→ **Aim of the exercise**:
The records below are to be returned word for word, with pictures left out.

(Extracted data entries)
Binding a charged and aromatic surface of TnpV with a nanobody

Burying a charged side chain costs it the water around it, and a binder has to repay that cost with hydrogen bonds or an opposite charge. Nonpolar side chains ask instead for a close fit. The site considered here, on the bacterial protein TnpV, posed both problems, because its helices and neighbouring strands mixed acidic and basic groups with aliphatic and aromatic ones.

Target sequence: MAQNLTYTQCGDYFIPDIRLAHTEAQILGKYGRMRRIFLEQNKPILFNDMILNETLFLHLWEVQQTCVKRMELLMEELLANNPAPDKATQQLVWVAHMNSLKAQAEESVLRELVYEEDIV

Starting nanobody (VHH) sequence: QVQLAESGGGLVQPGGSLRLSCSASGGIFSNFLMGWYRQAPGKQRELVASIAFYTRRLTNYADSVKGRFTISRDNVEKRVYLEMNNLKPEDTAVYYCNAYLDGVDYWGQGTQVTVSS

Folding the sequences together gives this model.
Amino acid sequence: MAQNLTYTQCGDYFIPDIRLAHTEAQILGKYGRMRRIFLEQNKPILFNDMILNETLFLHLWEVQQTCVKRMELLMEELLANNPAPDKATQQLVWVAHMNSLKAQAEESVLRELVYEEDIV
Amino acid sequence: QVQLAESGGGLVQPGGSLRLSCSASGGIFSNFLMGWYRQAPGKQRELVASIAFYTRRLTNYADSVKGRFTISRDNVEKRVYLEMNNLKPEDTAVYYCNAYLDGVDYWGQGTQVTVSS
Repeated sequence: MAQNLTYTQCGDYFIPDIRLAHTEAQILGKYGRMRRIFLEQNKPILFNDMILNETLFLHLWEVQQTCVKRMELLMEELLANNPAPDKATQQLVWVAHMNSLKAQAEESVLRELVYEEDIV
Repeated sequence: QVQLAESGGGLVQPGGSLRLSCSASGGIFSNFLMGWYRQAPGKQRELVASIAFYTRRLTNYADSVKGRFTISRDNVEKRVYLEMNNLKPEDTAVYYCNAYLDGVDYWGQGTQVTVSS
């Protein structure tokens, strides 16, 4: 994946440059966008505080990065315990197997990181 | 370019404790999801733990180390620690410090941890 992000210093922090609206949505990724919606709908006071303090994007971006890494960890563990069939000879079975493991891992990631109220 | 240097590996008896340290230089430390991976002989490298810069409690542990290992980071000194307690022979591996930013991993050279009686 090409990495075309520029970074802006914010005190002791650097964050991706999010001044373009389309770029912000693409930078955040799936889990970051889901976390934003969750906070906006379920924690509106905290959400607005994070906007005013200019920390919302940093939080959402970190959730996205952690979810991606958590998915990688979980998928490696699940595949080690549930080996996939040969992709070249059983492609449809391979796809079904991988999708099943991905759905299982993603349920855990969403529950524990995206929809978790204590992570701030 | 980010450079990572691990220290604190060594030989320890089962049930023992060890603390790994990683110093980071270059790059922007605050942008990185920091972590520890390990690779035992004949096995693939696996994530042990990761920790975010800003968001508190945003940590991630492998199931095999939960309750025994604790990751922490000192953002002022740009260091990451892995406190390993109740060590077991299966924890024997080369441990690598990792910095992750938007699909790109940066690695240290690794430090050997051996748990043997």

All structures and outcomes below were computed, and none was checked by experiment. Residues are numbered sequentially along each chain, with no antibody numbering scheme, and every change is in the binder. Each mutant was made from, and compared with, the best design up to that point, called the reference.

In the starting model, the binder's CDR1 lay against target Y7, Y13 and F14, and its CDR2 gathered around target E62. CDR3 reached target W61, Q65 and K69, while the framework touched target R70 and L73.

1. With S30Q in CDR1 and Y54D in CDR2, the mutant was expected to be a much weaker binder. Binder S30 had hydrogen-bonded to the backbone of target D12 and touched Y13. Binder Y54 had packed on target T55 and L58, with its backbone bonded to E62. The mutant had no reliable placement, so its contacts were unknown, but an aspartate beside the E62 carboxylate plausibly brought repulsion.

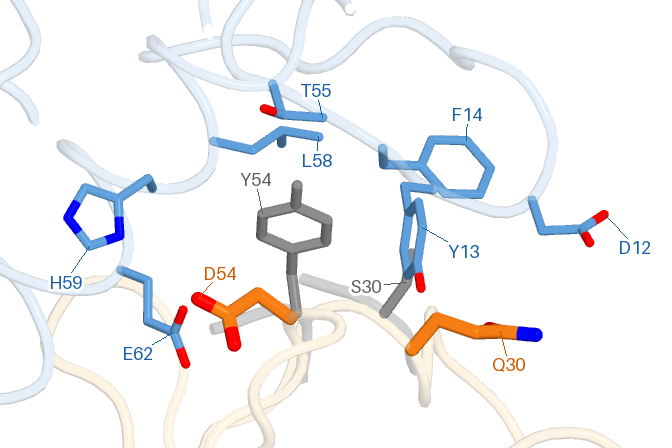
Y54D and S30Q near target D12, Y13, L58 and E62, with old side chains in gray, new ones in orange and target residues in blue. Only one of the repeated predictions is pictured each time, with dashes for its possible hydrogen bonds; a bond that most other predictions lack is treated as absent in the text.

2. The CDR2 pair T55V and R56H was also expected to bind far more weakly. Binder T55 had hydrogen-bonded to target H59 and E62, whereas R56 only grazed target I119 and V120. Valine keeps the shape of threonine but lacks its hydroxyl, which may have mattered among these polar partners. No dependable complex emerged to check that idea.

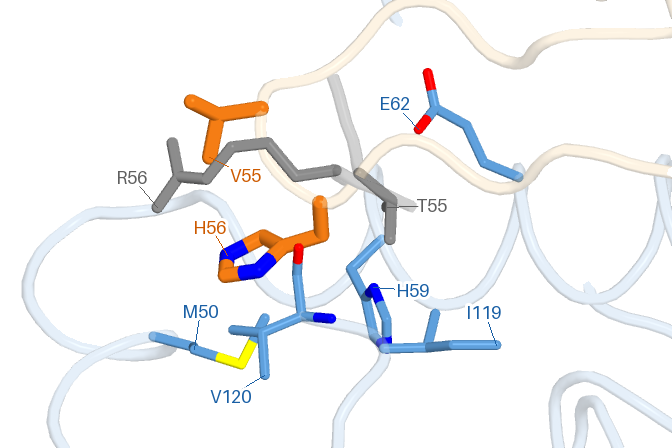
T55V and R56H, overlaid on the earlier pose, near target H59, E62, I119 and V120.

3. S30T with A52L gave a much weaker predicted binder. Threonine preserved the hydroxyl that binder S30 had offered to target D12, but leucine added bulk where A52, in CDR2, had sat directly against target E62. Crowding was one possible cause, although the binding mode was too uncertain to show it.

→ **Response below**:
Binding a charged and aromatic surface of TnpV with a nanobody

Burying a charged side chain costs it the water around it, and a binder has to repay that cost with hydrogen bonds or an opposite charge. Nonpolar side chains ask instead for a close fit. The site considered here, on the bacterial protein TnpV, posed both problems, because its helices and neighbouring strands mixed acidic and basic groups with aliphatic and aromatic ones.

Target sequence: MAQNLTYTQCGDYFIPDIRLAHTEAQILGKYGRMRRIFLEQNKPILFNDMILNETLFLHLWEVQQTCVKRMELLMEELLANNPAPDKATQQLVWVAHMNSLKAQAEESVLRELVYEEDIV

Starting nanobody (VHH) sequence: QVQLAESGGGLVQPGGSLRLSCSASGGIFSNFLMGWYRQAPGKQRELVASIAFYTRRLTNYADSVKGRFTISRDNVEKRVYLEMNNLKPEDTAVYYCNAYLDGVDYWGQGTQVTVSS

Folding the sequences together gives this model.
Amino acid sequence: MAQNLTYTQCGDYFIPDIRLAHTEAQILGKYGRMRRIFLEQNKPILFNDMILNETLFLHLWEVQQTCVKRMELLMEELLANNPAPDKATQQLVWVAHMNSLKAQAEESVLRELVYEEDIV
Amino acid sequence: QVQLAESGGGLVQPGGSLRLSCSASGGIFSNFLMGWYRQAPGKQRELVASIAFYTRRLTNYADSVKGRFTISRDNVEKRVYLEMNNLKPEDTAVYYCNAYLDGVDYWGQGTQVTVSS
Repeated sequence: MAQNLTYTQCGDYFIPDIRLAHTEAQILGKYGRMRRIFLEQNKPILFNDMILNETLFLHLWEVQQTCVKRMELLMEELLANNPAPDKATQQLVWVAHMNSLKAQAEESVLRELVYEEDIV
Repeated sequence: QVQLAESGGGLVQPGGSLRLSCSASGGIFSNFLMGWYRQAPGKQRELVASIAFYTRRLTNYADSVKGRFTISRDNVEKRVYLEMNNLKPEDTAVYYCNAYLDGVDYWGQGTQVTVSS
């Protein structure tokens, strides 16, 4: 994946440059966008505080990065315990197997990181 | 370019404790999801733990180390620690410090941890 992000210093922090609206949505990724919606709908006071303090994007971006890494960890563990069939000879079975493991891992990631109220 | 240097590996008896340290230089430390991976002989490298810069409690542990290992980071000194307690022979591996930013991993050279009686 090409990495075309520029970074802006914010005190002791650097964050991706999010001044373009389309770029912000693409930078955040799936889990970051889901976390934003969750906070906006379920924690509106905290959400607005994070906007005013200019920390919302940093939080959402970190959730996205952690979810991606958590998915990688979980998928490696699940595949080690549930080996996939040969992709070249059983492609449809391979796809079904991988999708099943991905759905299982993603349920855990969403529950524990995206929809978790204590992570701030 | 980010450079990572691990220290604190060594030989320890089962049930023992060890603390790994990683110093980071270059790059922007605050942008990185920091972590520890390990690779035992004949096995693939696996994530042990990761920790975010800003968001508190945003940590991630492998199931095999939960309750025994604790990751922490000192953002002022740009260091990451892995406190390993109740060590077991299966924890024997080369441990690598990792910095992750938007699909790109940066690695240290690794430090050997051996748990043997």

All structures and outcomes below were computed, and none was checked by experiment. Residues are numbered sequentially along each chain, with no antibody numbering scheme, and every change is in the binder. Each mutant was made from, and compared with, the best design up to that point, called the reference.

In the starting model, the binder's CDR1 lay against target Y7, Y13 and F14, and its CDR2 gathered around target E62. CDR3 reached target W61, Q65 and K69, while the framework touched target R70 and L73.

1. With S30Q in CDR1 and Y54D in CDR2, the mutant was expected to be a much weaker binder. Binder S30 had hydrogen-bonded to the backbone of target D12 and touched Y13. Binder Y54 had packed on target T55 and L58, with its backbone bonded to E62. The mutant had no reliable placement, so its contacts were unknown, but an aspartate beside the E62 carboxylate plausibly brought repulsion.

Y54D and S30Q near target D12, Y13, L58 and E62, with old side chains in gray, new ones in orange and target residues in blue. Only one of the repeated predictions is pictured each time, with dashes for its possible hydrogen bonds; a bond that most other predictions lack is treated as absent in the text.

2. The CDR2 pair T55V and R56H was also expected to bind far more weakly. Binder T55 had hydrogen-bonded to target H59 and E62, whereas R56 only grazed target I119 and V120. Valine keeps the shape of threonine but lacks its hydroxyl, which may have mattered among these polar partners. No dependable complex emerged to check that idea.

T55V and R56H, overlaid on the earlier pose, near target H59, E62, I119 and V120.

3. S30T with A52L gave a much weaker predicted binder. Threonine preserved the hydroxyl that binder S30 had offered to target D12, but leucine added bulk where A52, in CDR2, had sat directly against target E62. Crowding was one possible cause, although the binding mode was too uncertain to show it.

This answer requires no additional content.